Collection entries
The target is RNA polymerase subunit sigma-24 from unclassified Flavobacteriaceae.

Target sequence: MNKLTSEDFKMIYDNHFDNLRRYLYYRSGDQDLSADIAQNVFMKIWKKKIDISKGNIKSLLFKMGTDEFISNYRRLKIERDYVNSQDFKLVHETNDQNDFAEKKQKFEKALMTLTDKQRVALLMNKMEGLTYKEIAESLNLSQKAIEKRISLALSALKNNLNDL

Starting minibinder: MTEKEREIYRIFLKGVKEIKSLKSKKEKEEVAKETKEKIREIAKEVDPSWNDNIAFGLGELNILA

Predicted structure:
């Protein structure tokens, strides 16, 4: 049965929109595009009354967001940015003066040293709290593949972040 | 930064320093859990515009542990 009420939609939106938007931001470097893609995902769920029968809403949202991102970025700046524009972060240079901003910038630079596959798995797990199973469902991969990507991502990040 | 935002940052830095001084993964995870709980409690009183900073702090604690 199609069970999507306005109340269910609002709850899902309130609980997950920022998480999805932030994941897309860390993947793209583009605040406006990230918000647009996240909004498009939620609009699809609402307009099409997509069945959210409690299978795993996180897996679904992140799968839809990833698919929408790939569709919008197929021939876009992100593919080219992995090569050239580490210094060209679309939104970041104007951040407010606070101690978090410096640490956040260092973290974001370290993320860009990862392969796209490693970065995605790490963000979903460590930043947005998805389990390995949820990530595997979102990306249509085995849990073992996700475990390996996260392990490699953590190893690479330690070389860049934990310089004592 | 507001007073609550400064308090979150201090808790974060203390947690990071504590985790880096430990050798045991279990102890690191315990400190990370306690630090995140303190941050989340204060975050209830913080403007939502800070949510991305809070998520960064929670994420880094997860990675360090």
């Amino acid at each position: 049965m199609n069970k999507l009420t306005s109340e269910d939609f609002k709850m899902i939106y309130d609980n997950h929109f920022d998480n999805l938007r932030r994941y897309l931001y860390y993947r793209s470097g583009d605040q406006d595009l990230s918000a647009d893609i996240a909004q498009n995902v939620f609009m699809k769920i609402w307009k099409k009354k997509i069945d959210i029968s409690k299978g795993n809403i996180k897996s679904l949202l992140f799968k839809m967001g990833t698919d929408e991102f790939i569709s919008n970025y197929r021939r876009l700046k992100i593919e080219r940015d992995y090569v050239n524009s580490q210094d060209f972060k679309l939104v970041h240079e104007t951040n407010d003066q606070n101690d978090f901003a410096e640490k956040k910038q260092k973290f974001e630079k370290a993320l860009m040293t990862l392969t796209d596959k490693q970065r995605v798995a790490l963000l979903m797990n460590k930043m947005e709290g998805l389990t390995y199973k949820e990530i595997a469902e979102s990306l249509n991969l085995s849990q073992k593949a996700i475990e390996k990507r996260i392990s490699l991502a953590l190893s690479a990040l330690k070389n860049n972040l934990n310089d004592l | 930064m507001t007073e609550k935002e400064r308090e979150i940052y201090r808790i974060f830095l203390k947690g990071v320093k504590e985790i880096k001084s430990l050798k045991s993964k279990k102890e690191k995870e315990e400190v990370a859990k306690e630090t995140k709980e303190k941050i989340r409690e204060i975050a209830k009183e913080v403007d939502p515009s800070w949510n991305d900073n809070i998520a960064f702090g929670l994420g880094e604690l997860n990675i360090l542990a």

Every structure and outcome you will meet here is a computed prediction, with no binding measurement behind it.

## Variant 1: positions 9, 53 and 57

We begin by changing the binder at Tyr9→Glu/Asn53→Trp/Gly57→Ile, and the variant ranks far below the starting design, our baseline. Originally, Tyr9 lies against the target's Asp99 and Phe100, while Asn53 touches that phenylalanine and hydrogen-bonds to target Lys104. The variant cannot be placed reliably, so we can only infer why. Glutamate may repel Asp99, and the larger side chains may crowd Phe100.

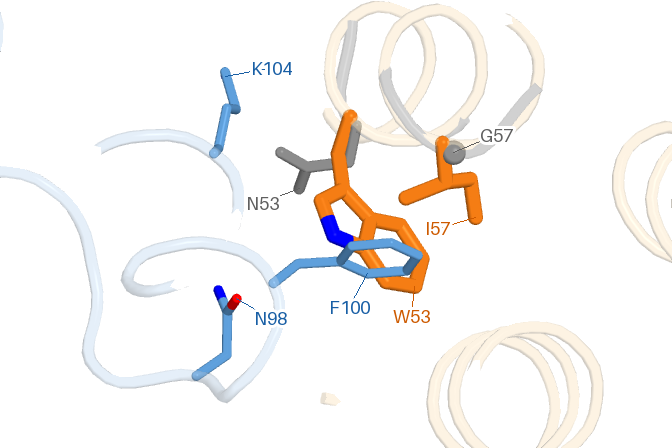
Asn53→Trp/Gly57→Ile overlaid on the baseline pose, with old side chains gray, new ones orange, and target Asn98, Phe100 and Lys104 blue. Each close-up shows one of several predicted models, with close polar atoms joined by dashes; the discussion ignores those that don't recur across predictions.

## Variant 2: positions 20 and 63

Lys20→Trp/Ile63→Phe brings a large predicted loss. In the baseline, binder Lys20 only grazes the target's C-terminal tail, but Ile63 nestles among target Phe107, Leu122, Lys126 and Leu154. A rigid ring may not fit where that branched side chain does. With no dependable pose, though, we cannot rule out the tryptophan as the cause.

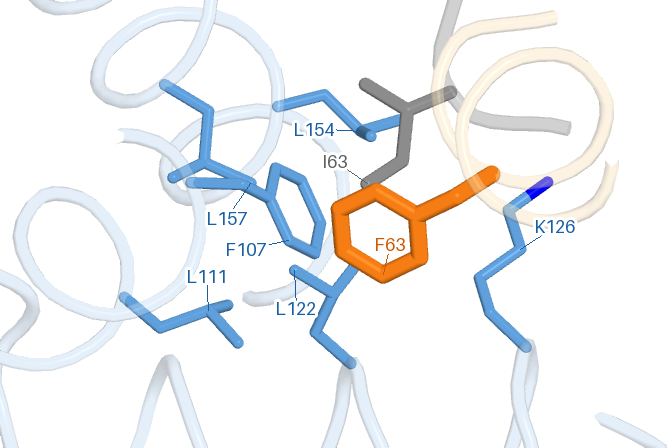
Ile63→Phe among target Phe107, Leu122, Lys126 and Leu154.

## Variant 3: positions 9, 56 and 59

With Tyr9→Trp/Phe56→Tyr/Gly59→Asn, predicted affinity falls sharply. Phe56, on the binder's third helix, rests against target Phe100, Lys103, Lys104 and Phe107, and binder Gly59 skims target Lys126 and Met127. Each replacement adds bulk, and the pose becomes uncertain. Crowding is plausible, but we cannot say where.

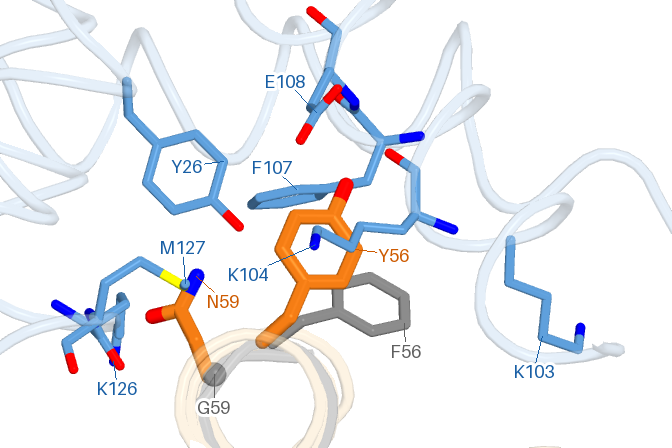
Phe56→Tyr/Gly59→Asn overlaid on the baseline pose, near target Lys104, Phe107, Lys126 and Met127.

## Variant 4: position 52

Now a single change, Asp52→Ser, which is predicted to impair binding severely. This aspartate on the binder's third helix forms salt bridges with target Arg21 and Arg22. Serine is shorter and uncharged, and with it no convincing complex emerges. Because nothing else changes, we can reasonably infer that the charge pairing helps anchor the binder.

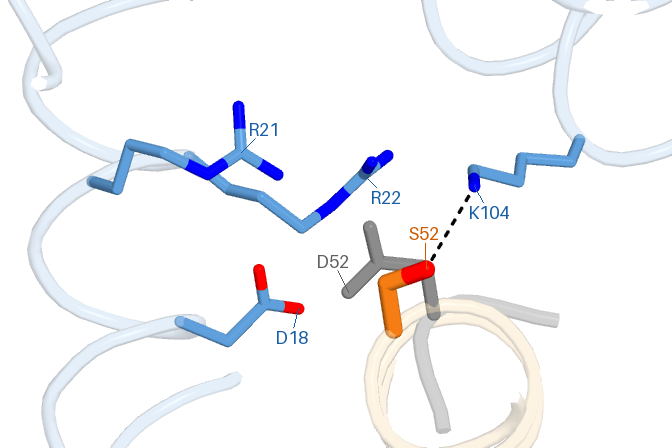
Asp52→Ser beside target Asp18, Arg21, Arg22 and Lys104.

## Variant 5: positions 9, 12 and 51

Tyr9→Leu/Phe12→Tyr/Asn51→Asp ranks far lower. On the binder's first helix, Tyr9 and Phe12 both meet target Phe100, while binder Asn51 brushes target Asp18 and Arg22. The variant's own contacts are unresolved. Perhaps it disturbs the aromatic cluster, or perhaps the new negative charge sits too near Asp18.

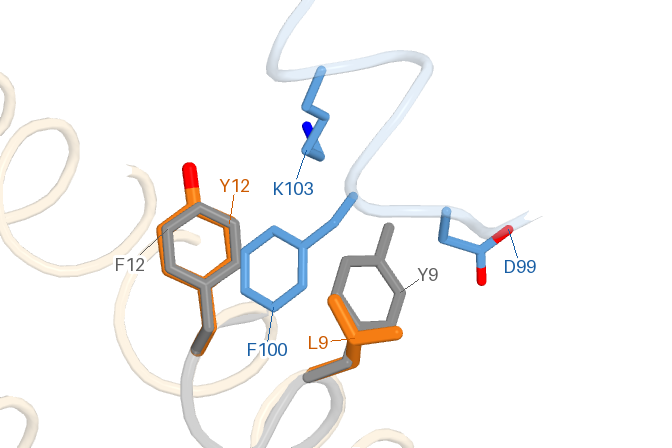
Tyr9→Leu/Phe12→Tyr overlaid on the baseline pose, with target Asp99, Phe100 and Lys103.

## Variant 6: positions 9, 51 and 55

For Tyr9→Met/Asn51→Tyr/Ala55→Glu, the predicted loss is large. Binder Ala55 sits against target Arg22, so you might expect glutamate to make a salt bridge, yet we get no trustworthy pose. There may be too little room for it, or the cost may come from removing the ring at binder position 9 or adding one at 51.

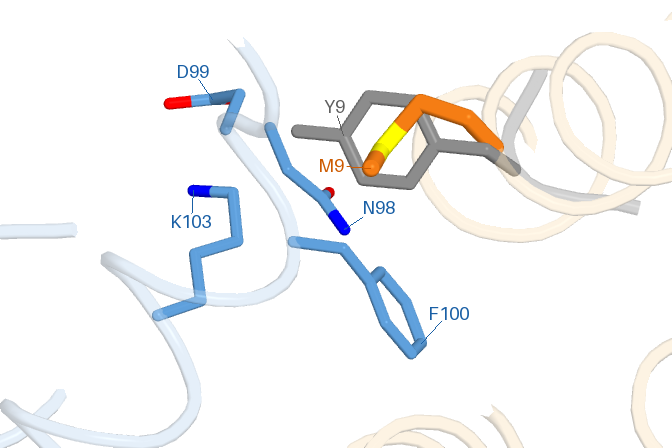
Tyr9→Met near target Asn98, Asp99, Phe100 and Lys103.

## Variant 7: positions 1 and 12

= EXERCISE AIM =
The word "positions" appears in some lines of the data. Copy every one of those lines.

= SOLUTION BELOW =
## Variant 1: positions 9, 53 and 57
## Variant 2: positions 20 and 63
## Variant 3: positions 9, 56 and 59
## Variant 5: positions 9, 12 and 51
## Variant 6: positions 9, 51 and 55
## Variant 7: positions 1 and 12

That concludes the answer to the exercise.